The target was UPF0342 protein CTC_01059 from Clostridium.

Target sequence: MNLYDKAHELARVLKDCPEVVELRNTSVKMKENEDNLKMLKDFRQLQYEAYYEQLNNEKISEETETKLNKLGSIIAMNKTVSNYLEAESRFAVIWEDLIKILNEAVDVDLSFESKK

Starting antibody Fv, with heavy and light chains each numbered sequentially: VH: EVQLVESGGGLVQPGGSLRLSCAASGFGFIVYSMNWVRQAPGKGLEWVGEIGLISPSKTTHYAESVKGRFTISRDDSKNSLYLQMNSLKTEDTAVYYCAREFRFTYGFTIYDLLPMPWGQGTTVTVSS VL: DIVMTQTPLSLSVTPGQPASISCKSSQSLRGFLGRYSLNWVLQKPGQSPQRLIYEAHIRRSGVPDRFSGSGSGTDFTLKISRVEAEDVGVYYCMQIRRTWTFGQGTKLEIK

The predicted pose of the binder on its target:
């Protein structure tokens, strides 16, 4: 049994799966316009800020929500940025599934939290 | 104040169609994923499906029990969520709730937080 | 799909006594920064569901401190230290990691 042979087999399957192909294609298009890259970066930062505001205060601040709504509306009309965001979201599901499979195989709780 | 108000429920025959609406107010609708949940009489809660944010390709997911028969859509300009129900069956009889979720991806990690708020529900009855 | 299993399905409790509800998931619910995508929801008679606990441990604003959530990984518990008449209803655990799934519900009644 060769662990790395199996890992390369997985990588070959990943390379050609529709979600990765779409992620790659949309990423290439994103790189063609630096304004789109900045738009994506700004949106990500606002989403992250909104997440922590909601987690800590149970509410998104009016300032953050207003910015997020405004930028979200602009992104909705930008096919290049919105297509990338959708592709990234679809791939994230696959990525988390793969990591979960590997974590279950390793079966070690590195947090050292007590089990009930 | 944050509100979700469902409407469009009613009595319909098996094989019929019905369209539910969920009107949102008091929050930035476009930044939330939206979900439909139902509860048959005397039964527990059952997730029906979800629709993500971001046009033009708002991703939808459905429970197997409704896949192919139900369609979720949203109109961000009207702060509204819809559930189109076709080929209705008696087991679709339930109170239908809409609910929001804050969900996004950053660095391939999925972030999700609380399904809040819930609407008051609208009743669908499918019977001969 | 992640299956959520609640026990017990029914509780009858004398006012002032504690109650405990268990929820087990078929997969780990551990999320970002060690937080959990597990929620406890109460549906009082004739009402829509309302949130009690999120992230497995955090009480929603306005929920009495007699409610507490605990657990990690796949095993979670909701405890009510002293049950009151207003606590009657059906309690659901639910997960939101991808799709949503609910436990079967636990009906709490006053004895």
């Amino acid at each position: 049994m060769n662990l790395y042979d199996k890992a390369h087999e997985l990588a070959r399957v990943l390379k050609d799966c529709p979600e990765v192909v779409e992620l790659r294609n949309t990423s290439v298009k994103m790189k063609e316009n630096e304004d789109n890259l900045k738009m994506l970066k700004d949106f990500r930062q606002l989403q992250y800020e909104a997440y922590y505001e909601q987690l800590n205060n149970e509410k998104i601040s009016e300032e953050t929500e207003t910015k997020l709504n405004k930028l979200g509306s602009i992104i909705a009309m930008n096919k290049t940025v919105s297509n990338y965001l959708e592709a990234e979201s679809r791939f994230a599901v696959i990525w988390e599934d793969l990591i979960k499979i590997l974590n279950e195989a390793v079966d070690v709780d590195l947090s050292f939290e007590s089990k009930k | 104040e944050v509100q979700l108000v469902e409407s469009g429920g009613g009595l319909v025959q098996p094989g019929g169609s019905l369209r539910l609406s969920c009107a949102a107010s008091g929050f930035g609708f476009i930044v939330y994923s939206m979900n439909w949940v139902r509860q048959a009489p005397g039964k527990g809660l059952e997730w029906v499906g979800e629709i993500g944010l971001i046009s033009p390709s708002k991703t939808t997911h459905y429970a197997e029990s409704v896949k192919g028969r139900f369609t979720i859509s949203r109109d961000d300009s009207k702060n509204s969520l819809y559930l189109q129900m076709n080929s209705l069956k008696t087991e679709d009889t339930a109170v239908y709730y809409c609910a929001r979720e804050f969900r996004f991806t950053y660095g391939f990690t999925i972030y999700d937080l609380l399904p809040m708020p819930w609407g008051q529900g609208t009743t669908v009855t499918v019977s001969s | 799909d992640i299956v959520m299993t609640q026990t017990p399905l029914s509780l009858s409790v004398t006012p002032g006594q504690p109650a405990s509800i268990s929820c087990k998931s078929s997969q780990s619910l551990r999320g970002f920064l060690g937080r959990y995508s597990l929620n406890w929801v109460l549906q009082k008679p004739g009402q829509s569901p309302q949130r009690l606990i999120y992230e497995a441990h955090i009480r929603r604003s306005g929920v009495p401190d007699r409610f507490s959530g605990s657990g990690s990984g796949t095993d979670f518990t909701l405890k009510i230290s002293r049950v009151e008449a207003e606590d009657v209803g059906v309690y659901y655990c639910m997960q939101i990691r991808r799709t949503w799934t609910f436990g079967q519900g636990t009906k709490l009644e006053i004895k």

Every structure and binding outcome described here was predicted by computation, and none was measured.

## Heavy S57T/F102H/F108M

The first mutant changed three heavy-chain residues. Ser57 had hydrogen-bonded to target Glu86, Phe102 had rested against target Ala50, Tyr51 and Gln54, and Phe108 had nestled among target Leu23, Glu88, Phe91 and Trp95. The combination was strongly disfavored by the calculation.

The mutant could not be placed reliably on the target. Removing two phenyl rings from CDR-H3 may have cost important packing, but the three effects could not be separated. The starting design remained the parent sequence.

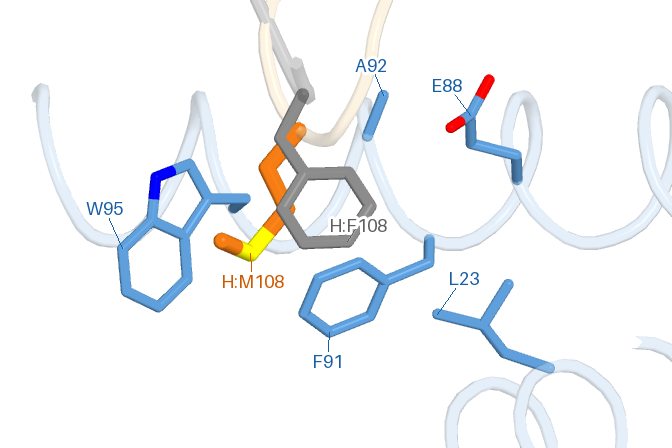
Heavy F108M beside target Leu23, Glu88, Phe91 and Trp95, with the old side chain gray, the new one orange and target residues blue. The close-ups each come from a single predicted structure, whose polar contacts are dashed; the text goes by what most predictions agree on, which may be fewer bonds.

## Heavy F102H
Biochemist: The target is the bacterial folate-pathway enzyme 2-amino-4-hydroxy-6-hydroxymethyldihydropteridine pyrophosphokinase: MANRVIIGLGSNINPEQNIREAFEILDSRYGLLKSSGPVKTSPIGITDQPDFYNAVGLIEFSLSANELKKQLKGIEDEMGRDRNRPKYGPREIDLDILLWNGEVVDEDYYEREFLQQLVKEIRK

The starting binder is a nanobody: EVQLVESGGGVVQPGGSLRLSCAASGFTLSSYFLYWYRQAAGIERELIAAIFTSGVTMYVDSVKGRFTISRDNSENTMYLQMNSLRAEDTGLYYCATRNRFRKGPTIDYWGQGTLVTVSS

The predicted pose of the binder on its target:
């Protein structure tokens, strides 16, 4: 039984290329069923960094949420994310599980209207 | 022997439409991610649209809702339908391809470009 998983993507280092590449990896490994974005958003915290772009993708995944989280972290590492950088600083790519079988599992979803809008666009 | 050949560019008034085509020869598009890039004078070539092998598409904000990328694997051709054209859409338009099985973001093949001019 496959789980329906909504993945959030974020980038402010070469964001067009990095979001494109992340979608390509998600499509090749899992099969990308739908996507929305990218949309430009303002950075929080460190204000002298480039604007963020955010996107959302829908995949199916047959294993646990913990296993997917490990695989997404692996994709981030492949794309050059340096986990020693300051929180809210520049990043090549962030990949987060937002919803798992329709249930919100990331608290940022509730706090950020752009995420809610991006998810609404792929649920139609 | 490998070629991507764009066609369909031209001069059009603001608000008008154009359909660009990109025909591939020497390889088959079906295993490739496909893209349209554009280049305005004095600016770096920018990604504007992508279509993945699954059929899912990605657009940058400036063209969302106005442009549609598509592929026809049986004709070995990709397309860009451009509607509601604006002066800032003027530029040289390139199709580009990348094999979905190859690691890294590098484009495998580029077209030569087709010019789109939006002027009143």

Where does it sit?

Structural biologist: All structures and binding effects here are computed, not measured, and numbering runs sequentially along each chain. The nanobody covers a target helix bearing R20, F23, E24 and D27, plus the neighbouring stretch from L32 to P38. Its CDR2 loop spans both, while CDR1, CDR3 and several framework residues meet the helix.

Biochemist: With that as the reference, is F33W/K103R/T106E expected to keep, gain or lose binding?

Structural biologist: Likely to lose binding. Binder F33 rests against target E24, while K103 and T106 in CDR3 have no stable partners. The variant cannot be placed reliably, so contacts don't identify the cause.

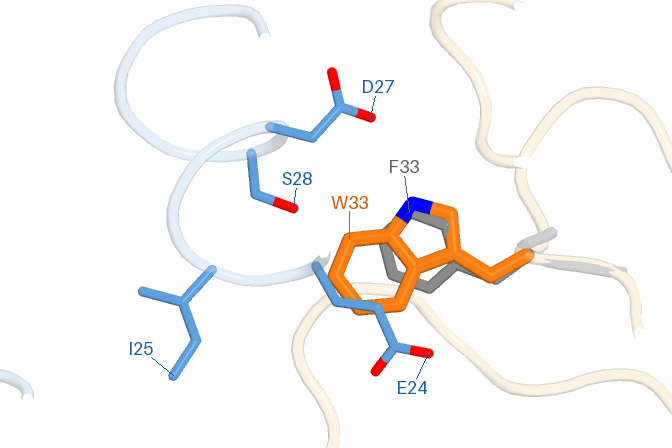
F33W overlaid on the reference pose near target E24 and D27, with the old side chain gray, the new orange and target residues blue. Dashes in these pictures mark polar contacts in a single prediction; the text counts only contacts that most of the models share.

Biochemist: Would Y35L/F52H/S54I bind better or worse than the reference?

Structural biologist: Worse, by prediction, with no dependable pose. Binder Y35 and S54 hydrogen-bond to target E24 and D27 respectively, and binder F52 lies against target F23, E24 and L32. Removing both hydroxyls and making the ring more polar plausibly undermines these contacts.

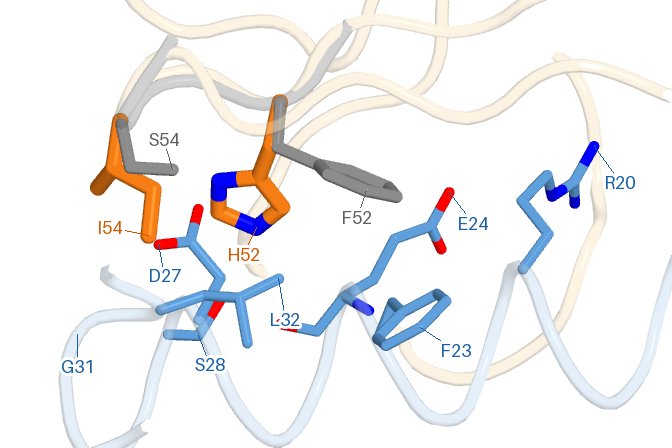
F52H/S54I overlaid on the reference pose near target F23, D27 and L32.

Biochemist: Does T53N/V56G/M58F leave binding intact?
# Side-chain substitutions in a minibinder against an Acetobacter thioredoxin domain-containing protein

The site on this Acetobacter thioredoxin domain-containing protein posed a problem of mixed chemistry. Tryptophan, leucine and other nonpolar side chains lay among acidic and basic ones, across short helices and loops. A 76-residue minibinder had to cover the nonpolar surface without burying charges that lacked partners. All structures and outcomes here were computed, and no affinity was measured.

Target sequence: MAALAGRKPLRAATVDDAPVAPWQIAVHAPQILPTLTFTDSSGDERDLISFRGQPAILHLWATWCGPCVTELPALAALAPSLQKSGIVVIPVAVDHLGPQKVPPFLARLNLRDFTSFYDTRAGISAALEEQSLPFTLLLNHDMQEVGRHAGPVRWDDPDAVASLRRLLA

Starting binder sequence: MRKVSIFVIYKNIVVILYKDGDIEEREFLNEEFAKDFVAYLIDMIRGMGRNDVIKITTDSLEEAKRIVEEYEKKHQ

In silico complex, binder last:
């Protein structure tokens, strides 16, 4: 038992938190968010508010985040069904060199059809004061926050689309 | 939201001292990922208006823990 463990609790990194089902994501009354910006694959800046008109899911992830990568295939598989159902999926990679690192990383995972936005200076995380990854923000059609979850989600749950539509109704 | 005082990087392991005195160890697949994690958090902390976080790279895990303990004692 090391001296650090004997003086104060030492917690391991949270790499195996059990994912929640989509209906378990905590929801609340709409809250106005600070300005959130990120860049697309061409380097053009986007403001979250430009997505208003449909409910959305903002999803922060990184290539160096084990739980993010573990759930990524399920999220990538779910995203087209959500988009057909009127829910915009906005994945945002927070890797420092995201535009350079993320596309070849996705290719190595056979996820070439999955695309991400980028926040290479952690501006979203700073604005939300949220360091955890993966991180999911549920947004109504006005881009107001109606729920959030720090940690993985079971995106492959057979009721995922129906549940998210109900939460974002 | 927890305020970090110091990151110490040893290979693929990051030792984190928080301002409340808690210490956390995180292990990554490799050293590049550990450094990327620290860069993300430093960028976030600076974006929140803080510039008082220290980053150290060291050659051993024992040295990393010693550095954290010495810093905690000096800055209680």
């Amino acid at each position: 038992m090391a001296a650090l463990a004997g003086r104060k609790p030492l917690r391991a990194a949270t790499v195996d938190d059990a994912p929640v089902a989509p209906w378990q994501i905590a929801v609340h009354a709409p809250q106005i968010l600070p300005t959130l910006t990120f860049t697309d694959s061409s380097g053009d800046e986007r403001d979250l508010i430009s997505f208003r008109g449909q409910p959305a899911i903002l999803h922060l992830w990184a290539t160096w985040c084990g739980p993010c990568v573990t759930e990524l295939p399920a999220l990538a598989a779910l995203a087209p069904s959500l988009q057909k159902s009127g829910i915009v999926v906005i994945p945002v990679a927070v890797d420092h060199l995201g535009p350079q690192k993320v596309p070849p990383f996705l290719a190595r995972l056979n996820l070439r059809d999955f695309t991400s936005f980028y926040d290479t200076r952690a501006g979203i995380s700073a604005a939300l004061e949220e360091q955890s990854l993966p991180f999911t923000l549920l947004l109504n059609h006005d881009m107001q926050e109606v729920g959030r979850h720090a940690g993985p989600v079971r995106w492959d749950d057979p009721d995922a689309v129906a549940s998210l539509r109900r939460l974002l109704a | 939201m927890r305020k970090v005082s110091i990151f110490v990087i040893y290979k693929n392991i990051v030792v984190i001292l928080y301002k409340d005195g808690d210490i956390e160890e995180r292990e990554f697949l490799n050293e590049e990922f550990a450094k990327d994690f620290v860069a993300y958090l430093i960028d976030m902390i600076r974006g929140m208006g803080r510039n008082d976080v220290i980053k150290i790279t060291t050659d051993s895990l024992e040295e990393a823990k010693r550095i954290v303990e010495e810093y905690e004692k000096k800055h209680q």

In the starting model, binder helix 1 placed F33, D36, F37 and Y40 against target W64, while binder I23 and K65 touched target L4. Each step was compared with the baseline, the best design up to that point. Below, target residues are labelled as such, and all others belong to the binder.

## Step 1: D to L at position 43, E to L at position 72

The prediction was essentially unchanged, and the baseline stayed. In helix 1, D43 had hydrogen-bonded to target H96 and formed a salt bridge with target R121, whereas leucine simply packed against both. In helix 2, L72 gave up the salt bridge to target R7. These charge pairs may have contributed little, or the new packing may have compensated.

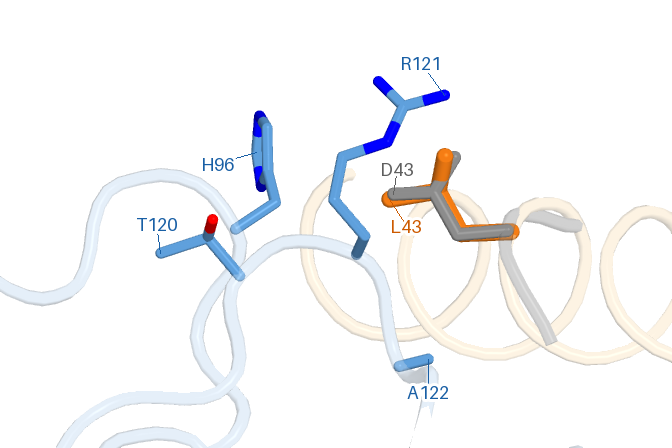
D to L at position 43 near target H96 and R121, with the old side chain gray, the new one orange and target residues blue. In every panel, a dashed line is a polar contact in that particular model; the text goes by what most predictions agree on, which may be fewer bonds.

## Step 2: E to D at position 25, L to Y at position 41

# TASK TO CARRY OUT:
Wherever the string "predicted" occurs in the entries, copy that whole line.

# RESULT:
The predicted pose of the binder on its target:
Every structure and binding outcome described here was predicted by computation, and none was measured.
Heavy F108M beside target Leu23, Glu88, Phe91 and Trp95, with the old side chain gray, the new one orange and target residues blue. The close-ups each come from a single predicted structure, whose polar contacts are dashed; the text goes by what most predictions agree on, which may be fewer bonds.
The predicted pose of the binder on its target:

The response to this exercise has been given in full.